Conclusions and Significance

This study is the first to construct an lncRNA-mediated ceRNA network in PSCC, revealing the critical regulatory role of lncRNAs in PSCC progression. Specifically, the lncRNA MIR205HG was found to promote tumor cell proliferation and the formation of an immunosuppressive microenvironment by regulating downstream miRNAs and mRNAs. This discovery provides new insights into the molecular mechanisms of PSCC and offers potential biomarkers and therapeutic targets for future targeted and immune therapies.

Research Highlights

1. First Construction of a ceRNA Network in PSCC: This study is the first to construct an lncRNA-miRNA-mRNA ceRNA network in PSCC, revealing the regulatory mechanisms of lncRNAs in this cancer.
2. Identification of Key lncRNAs: The lncRNA MIR205HG was identified as playing a crucial role in PSCC and may serve as a potential therapeutic target.
3. Revelation of the Immunosuppressive Microenvironment: The study found significant infiltration of macrophages and exhausted T cells in PSCC tumor tissues, providing new directions for immunotherapy in PSCC.

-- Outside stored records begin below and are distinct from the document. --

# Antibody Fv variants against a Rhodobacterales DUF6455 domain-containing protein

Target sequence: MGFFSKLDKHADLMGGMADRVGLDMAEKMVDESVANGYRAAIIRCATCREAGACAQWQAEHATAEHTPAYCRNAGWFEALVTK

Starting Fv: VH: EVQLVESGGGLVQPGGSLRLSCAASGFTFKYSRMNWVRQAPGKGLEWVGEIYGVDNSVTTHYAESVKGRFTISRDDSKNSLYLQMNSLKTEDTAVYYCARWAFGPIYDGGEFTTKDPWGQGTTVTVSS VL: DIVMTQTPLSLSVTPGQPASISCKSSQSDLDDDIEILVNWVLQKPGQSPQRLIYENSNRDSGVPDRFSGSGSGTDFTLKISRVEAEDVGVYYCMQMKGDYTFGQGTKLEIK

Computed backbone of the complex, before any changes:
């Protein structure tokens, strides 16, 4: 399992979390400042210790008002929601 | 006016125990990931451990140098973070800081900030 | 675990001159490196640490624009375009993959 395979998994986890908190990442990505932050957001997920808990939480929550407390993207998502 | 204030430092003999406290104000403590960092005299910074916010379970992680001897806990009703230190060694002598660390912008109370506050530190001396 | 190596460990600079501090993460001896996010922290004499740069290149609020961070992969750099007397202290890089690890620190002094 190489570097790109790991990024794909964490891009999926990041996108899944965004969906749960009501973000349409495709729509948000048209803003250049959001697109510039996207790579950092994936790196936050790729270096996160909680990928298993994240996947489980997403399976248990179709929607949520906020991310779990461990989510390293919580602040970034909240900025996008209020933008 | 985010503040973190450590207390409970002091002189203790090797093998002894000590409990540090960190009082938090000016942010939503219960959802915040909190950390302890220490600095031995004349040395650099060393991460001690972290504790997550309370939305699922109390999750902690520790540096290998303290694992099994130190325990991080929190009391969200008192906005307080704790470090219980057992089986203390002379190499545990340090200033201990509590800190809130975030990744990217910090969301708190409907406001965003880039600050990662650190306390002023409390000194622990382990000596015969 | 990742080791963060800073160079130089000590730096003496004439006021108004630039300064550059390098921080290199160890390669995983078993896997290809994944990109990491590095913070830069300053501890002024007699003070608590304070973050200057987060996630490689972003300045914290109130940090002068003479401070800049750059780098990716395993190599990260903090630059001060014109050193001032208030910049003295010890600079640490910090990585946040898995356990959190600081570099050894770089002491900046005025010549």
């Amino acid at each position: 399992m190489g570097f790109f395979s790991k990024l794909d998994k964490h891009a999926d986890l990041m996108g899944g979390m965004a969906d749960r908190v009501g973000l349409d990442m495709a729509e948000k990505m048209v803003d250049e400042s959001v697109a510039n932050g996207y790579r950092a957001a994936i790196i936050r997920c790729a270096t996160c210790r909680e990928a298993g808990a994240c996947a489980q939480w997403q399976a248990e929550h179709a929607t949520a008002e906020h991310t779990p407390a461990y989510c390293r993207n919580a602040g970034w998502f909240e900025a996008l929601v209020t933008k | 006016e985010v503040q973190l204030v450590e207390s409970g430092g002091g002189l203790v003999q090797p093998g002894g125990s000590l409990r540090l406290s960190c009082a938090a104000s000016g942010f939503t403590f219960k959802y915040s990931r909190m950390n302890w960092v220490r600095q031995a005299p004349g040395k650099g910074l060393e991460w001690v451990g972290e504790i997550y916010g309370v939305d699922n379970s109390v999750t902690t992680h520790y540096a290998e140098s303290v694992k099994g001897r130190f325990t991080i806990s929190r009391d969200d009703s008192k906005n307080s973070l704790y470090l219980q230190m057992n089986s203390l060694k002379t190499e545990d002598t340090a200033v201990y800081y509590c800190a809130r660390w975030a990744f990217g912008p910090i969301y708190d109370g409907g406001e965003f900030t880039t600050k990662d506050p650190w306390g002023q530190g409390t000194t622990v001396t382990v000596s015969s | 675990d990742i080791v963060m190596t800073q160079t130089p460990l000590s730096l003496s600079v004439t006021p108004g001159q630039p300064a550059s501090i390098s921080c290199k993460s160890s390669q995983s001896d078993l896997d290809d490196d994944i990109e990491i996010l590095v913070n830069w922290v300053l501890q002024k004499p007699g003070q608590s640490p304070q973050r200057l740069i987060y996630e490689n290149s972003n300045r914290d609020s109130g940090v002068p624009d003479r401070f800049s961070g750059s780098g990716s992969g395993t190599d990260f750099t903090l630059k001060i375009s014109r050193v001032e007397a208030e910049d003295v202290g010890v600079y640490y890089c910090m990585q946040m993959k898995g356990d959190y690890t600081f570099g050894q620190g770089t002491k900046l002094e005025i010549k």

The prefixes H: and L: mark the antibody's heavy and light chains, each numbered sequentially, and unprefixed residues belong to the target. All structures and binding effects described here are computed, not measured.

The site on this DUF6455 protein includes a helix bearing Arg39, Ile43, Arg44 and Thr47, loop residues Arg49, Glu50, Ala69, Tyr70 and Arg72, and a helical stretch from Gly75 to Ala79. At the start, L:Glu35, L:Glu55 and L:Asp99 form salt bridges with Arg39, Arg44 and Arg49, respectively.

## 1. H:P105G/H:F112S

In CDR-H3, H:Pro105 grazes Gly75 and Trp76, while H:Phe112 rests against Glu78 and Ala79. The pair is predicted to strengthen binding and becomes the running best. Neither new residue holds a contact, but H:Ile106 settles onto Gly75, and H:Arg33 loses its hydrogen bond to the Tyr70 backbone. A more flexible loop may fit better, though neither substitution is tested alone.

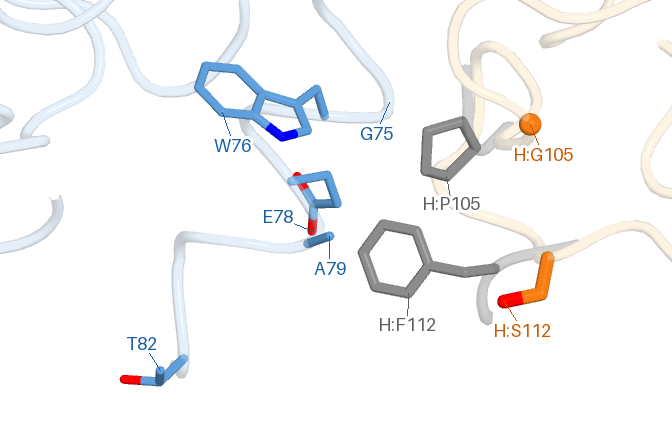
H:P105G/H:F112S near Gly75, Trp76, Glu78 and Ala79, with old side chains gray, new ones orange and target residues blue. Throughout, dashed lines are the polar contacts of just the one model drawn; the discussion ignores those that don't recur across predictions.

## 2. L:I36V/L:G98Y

Other Valuable Information

This study also revealed an increase in B cells and dendritic cells in the tumor microenvironment of PSCC through immune infiltration analysis, highlighting the need for further research into the roles of these cells in tumor progression. Additionally, the ceRNA network constructed in this study provides a theoretical foundation for future research into the molecular mechanisms and therapeutic strategies for PSCC.

Summary

Through lncRNA sequencing and the construction of a ceRNA network, this study delves into the regulatory mechanisms of lncRNAs in PSCC, revealing their crucial roles in tumor proliferation and the formation of an immunosuppressive microenvironment. This research offers new perspectives on the molecular mechanisms of PSCC and provides potential biomarkers and therapeutic targets for future targeted and immune therapies.